Pernyataan itu disampaikan Bahlil dalam acara Pengukuhan Pengurus Akademi Partai Golkar di Sekretariat DPP Partai Golkar, Jakarta, Jumat (13/2/2026). Menurutnya, jabatan tidak boleh menjadi tujuan tanpa kerja elektoral yang konkret.

Baca juga: Jefri Gultom: Bahlil Diserang Saat Pemerintah Genjot Kemandirian Energi Nasional

“Nyaleg enggak mau, tapi jabatan mau. Enggak ada jatah-jatahan. Semua harus kerja,” tegas Bahlil di hadapan kader.

Baca juga: Presiden Prabowo Subianto Luncurkan Program Mandatori Biodiesel B50

Ia juga menggarisbawahi pentingnya meritokrasi di tubuh partai. Kader yang menunjukkan kinerja baik di lapangan akan diprioritaskan untuk diberi penugasan dan peran strategis.
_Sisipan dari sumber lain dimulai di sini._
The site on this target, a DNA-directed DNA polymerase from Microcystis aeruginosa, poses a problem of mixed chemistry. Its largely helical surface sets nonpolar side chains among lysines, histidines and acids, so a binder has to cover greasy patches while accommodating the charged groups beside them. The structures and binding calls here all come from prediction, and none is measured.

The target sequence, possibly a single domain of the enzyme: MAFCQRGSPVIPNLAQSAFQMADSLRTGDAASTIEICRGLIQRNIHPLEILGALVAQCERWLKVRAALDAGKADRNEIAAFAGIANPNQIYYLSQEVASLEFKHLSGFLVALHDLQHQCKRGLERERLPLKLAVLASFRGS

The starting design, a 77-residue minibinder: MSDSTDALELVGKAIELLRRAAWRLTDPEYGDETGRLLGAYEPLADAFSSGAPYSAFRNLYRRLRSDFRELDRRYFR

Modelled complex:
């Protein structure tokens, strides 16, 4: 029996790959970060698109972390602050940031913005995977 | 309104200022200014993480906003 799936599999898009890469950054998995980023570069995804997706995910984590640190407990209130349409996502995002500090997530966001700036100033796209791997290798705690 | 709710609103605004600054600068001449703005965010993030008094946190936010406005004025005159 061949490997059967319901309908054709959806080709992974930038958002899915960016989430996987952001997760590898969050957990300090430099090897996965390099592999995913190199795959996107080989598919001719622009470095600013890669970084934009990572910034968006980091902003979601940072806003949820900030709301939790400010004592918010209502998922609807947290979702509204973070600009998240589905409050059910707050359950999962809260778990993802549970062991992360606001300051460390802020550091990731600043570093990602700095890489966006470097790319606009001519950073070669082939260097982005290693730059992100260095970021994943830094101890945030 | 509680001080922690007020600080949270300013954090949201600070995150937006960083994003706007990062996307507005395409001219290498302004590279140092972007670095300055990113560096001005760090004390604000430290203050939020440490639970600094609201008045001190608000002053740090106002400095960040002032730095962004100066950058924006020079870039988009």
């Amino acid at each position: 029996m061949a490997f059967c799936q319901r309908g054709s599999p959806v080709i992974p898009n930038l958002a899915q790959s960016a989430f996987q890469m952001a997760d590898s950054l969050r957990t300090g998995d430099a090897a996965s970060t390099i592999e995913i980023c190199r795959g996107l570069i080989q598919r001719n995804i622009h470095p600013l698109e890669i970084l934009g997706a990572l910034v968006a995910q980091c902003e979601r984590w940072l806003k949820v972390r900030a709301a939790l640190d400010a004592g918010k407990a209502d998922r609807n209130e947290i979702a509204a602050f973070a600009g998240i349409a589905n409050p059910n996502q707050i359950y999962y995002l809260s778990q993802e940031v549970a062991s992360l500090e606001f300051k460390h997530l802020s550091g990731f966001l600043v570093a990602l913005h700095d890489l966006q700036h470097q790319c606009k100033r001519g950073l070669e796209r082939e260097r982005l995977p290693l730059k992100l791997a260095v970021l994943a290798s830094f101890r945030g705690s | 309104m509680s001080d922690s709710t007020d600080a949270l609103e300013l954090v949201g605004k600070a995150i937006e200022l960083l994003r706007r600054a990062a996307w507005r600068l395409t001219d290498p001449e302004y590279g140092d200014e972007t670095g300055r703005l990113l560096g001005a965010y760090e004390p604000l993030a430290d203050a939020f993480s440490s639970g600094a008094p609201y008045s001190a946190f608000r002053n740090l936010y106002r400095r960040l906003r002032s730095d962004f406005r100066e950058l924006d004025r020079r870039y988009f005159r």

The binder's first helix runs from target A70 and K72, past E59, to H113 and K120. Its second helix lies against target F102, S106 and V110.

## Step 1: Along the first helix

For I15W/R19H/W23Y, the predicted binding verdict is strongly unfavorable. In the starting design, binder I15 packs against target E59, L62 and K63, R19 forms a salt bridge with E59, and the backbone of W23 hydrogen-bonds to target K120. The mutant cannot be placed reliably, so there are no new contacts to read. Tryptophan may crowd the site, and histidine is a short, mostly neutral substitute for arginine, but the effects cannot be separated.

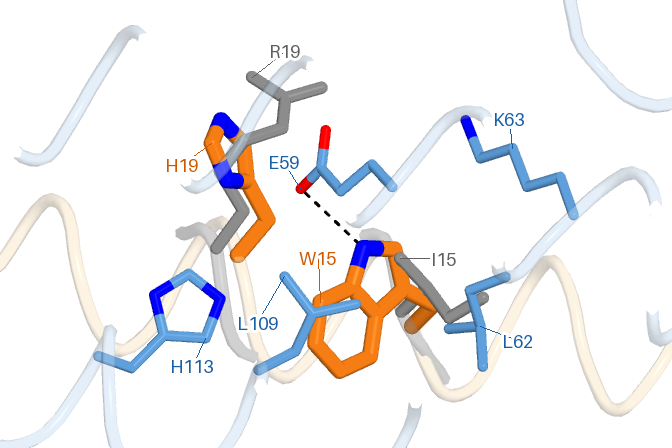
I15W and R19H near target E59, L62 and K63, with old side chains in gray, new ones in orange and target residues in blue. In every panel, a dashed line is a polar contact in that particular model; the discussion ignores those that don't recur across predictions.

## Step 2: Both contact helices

Sebaliknya, mereka yang tidak mau turun bekerja diminta tidak menuntut posisi.

Bahlil menilai orientasi kerja partai ke depan harus fokus pada penguatan elektoral, bukan sekadar manuver elite. Menurutnya, partai hanya bisa bertahan dan solid jika seluruh kader memiliki orientasi yang sama: bekerja memenangkan suara dan kursi di parlemen.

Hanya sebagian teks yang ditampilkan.